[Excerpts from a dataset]
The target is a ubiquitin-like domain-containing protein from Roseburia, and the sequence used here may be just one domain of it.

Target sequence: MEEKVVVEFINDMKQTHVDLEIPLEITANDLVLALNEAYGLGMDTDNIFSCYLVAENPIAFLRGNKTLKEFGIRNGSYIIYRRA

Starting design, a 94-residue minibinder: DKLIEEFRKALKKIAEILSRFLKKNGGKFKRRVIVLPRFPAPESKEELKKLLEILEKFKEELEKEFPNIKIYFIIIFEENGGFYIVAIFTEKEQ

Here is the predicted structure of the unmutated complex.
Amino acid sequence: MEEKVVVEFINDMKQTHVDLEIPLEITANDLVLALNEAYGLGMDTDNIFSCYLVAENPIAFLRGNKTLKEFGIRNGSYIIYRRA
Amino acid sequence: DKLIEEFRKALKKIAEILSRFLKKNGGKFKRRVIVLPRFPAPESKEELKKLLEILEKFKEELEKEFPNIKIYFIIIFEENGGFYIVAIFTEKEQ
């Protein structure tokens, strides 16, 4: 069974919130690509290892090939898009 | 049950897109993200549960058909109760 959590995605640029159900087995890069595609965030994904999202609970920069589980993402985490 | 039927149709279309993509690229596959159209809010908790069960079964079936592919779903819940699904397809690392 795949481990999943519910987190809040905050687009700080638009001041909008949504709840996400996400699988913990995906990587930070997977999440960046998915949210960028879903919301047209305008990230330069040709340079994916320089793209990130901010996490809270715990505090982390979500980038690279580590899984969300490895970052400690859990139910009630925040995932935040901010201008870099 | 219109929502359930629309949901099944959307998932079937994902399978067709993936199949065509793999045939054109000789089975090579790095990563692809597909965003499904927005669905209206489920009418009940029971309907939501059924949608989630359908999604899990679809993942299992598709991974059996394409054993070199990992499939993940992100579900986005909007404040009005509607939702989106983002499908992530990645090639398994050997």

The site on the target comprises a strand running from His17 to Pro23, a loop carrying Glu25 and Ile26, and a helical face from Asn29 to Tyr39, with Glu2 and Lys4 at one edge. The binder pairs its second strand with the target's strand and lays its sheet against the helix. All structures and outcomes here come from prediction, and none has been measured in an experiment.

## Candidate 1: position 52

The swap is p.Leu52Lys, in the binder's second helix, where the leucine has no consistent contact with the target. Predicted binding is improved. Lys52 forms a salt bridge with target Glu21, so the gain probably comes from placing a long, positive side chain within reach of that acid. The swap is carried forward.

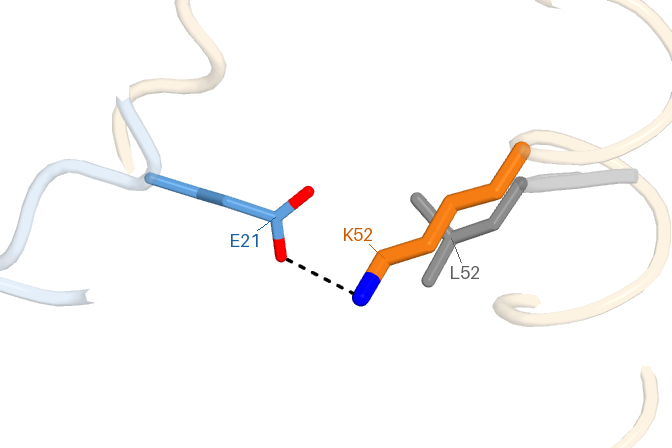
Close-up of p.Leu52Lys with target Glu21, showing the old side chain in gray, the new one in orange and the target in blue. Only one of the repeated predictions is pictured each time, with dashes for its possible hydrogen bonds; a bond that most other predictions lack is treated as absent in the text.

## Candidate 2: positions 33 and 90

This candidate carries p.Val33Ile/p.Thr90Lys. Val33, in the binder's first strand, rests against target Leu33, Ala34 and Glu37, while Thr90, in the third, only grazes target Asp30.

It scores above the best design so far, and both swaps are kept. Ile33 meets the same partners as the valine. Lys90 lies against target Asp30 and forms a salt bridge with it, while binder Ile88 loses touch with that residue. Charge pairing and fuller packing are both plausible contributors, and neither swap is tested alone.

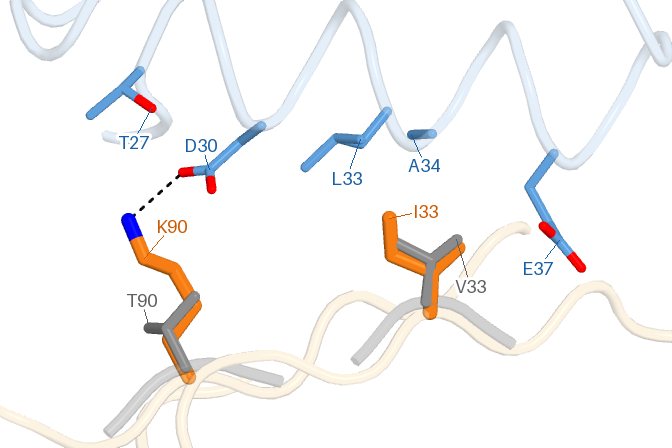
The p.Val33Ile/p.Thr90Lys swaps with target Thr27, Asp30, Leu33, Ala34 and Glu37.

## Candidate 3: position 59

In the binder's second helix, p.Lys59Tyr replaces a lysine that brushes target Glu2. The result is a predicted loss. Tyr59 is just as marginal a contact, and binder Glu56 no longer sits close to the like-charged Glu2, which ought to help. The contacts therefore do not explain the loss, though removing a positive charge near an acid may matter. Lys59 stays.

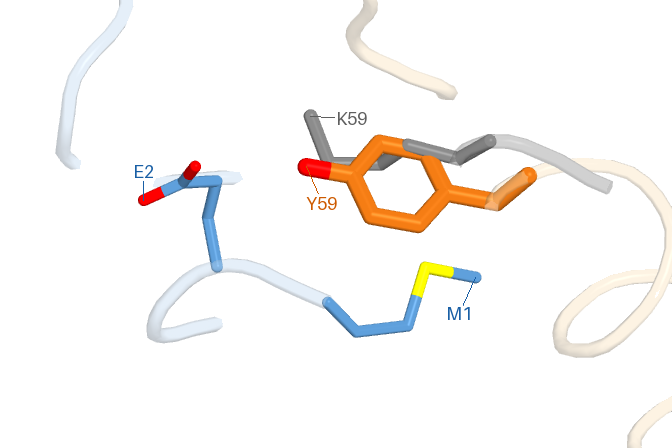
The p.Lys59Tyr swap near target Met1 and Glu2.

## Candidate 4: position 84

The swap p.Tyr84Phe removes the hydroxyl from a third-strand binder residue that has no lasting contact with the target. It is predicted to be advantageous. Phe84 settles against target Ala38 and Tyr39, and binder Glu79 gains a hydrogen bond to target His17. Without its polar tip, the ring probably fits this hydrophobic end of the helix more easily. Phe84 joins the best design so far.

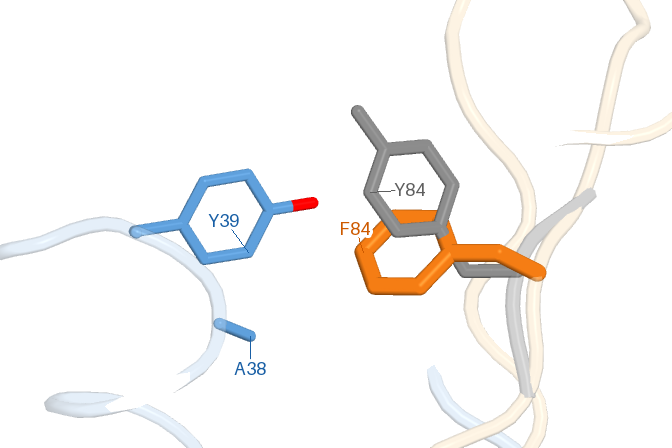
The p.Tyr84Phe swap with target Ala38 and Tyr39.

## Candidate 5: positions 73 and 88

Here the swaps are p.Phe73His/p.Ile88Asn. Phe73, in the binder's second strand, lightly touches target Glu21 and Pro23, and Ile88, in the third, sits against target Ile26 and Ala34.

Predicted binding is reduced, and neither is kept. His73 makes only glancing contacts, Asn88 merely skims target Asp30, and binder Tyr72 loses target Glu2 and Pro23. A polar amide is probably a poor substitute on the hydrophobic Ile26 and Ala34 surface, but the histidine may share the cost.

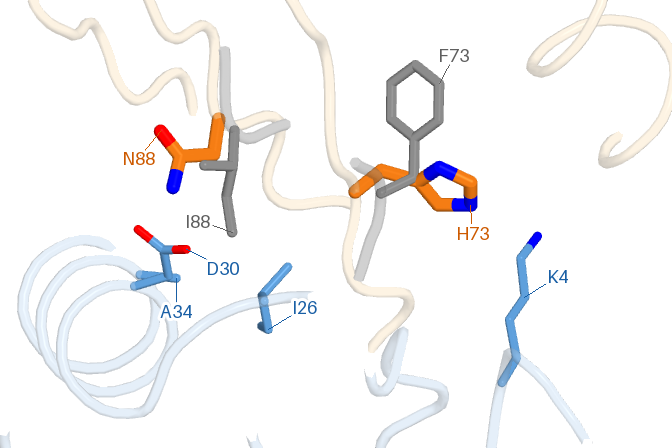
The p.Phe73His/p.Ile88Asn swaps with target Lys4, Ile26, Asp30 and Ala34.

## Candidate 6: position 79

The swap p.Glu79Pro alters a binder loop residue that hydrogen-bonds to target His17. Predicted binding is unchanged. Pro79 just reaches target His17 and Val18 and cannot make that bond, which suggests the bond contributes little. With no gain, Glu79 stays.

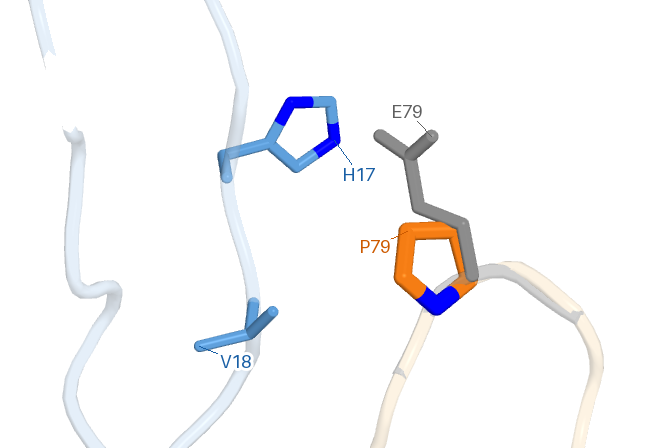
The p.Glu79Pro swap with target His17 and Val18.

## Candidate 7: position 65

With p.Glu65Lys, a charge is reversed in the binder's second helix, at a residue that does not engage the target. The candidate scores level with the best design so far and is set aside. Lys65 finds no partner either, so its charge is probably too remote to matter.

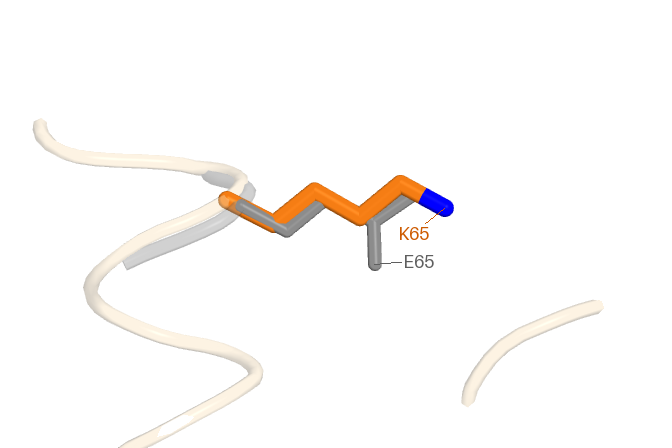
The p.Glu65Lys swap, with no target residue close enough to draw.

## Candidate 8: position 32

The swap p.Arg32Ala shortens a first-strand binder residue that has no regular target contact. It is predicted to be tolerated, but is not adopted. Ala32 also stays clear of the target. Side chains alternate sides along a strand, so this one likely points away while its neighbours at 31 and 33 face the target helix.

(Work instructions)
The records above must be printed exactly; the pictures stay out.

(Your response)
The target is a ubiquitin-like domain-containing protein from Roseburia, and the sequence used here may be just one domain of it.

Target sequence: MEEKVVVEFINDMKQTHVDLEIPLEITANDLVLALNEAYGLGMDTDNIFSCYLVAENPIAFLRGNKTLKEFGIRNGSYIIYRRA

Starting design, a 94-residue minibinder: DKLIEEFRKALKKIAEILSRFLKKNGGKFKRRVIVLPRFPAPESKEELKKLLEILEKFKEELEKEFPNIKIYFIIIFEENGGFYIVAIFTEKEQ

Here is the predicted structure of the unmutated complex.
Amino acid sequence: MEEKVVVEFINDMKQTHVDLEIPLEITANDLVLALNEAYGLGMDTDNIFSCYLVAENPIAFLRGNKTLKEFGIRNGSYIIYRRA
Amino acid sequence: DKLIEEFRKALKKIAEILSRFLKKNGGKFKRRVIVLPRFPAPESKEELKKLLEILEKFKEELEKEFPNIKIYFIIIFEENGGFYIVAIFTEKEQ
């Protein structure tokens, strides 16, 4: 069974919130690509290892090939898009 | 049950897109993200549960058909109760 959590995605640029159900087995890069595609965030994904999202609970920069589980993402985490 | 039927149709279309993509690229596959159209809010908790069960079964079936592919779903819940699904397809690392 795949481990999943519910987190809040905050687009700080638009001041909008949504709840996400996400699988913990995906990587930070997977999440960046998915949210960028879903919301047209305008990230330069040709340079994916320089793209990130901010996490809270715990505090982390979500980038690279580590899984969300490895970052400690859990139910009630925040995932935040901010201008870099 | 219109929502359930629309949901099944959307998932079937994902399978067709993936199949065509793999045939054109000789089975090579790095990563692809597909965003499904927005669905209206489920009418009940029971309907939501059924949608989630359908999604899990679809993942299992598709991974059996394409054993070199990992499939993940992100579900986005909007404040009005509607939702989106983002499908992530990645090639398994050997």

The site on the target comprises a strand running from His17 to Pro23, a loop carrying Glu25 and Ile26, and a helical face from Asn29 to Tyr39, with Glu2 and Lys4 at one edge. The binder pairs its second strand with the target's strand and lays its sheet against the helix. All structures and outcomes here come from prediction, and none has been measured in an experiment.

## Candidate 1: position 52

The swap is p.Leu52Lys, in the binder's second helix, where the leucine has no consistent contact with the target. Predicted binding is improved. Lys52 forms a salt bridge with target Glu21, so the gain probably comes from placing a long, positive side chain within reach of that acid. The swap is carried forward.

Close-up of p.Leu52Lys with target Glu21, showing the old side chain in gray, the new one in orange and the target in blue. Only one of the repeated predictions is pictured each time, with dashes for its possible hydrogen bonds; a bond that most other predictions lack is treated as absent in the text.

## Candidate 2: positions 33 and 90

This candidate carries p.Val33Ile/p.Thr90Lys. Val33, in the binder's first strand, rests against target Leu33, Ala34 and Glu37, while Thr90, in the third, only grazes target Asp30.

It scores above the best design so far, and both swaps are kept. Ile33 meets the same partners as the valine. Lys90 lies against target Asp30 and forms a salt bridge with it, while binder Ile88 loses touch with that residue. Charge pairing and fuller packing are both plausible contributors, and neither swap is tested alone.

The p.Val33Ile/p.Thr90Lys swaps with target Thr27, Asp30, Leu33, Ala34 and Glu37.

## Candidate 3: position 59

In the binder's second helix, p.Lys59Tyr replaces a lysine that brushes target Glu2. The result is a predicted loss. Tyr59 is just as marginal a contact, and binder Glu56 no longer sits close to the like-charged Glu2, which ought to help. The contacts therefore do not explain the loss, though removing a positive charge near an acid may matter. Lys59 stays.

The p.Lys59Tyr swap near target Met1 and Glu2.

## Candidate 4: position 84

The swap p.Tyr84Phe removes the hydroxyl from a third-strand binder residue that has no lasting contact with the target. It is predicted to be advantageous. Phe84 settles against target Ala38 and Tyr39, and binder Glu79 gains a hydrogen bond to target His17. Without its polar tip, the ring probably fits this hydrophobic end of the helix more easily. Phe84 joins the best design so far.

The p.Tyr84Phe swap with target Ala38 and Tyr39.

## Candidate 5: positions 73 and 88

Here the swaps are p.Phe73His/p.Ile88Asn. Phe73, in the binder's second strand, lightly touches target Glu21 and Pro23, and Ile88, in the third, sits against target Ile26 and Ala34.

Predicted binding is reduced, and neither is kept. His73 makes only glancing contacts, Asn88 merely skims target Asp30, and binder Tyr72 loses target Glu2 and Pro23. A polar amide is probably a poor substitute on the hydrophobic Ile26 and Ala34 surface, but the histidine may share the cost.

The p.Phe73His/p.Ile88Asn swaps with target Lys4, Ile26, Asp30 and Ala34.

## Candidate 6: position 79

The swap p.Glu79Pro alters a binder loop residue that hydrogen-bonds to target His17. Predicted binding is unchanged. Pro79 just reaches target His17 and Val18 and cannot make that bond, which suggests the bond contributes little. With no gain, Glu79 stays.

The p.Glu79Pro swap with target His17 and Val18.

## Candidate 7: position 65

With p.Glu65Lys, a charge is reversed in the binder's second helix, at a residue that does not engage the target. The candidate scores level with the best design so far and is set aside. Lys65 finds no partner either, so its charge is probably too remote to matter.

The p.Glu65Lys swap, with no target residue close enough to draw.

## Candidate 8: position 32

The swap p.Arg32Ala shortens a first-strand binder residue that has no regular target contact. It is predicted to be tolerated, but is not adopted. Ala32 also stays clear of the target. Side chains alternate sides along a strand, so this one likely points away while its neighbours at 31 and 33 face the target helix.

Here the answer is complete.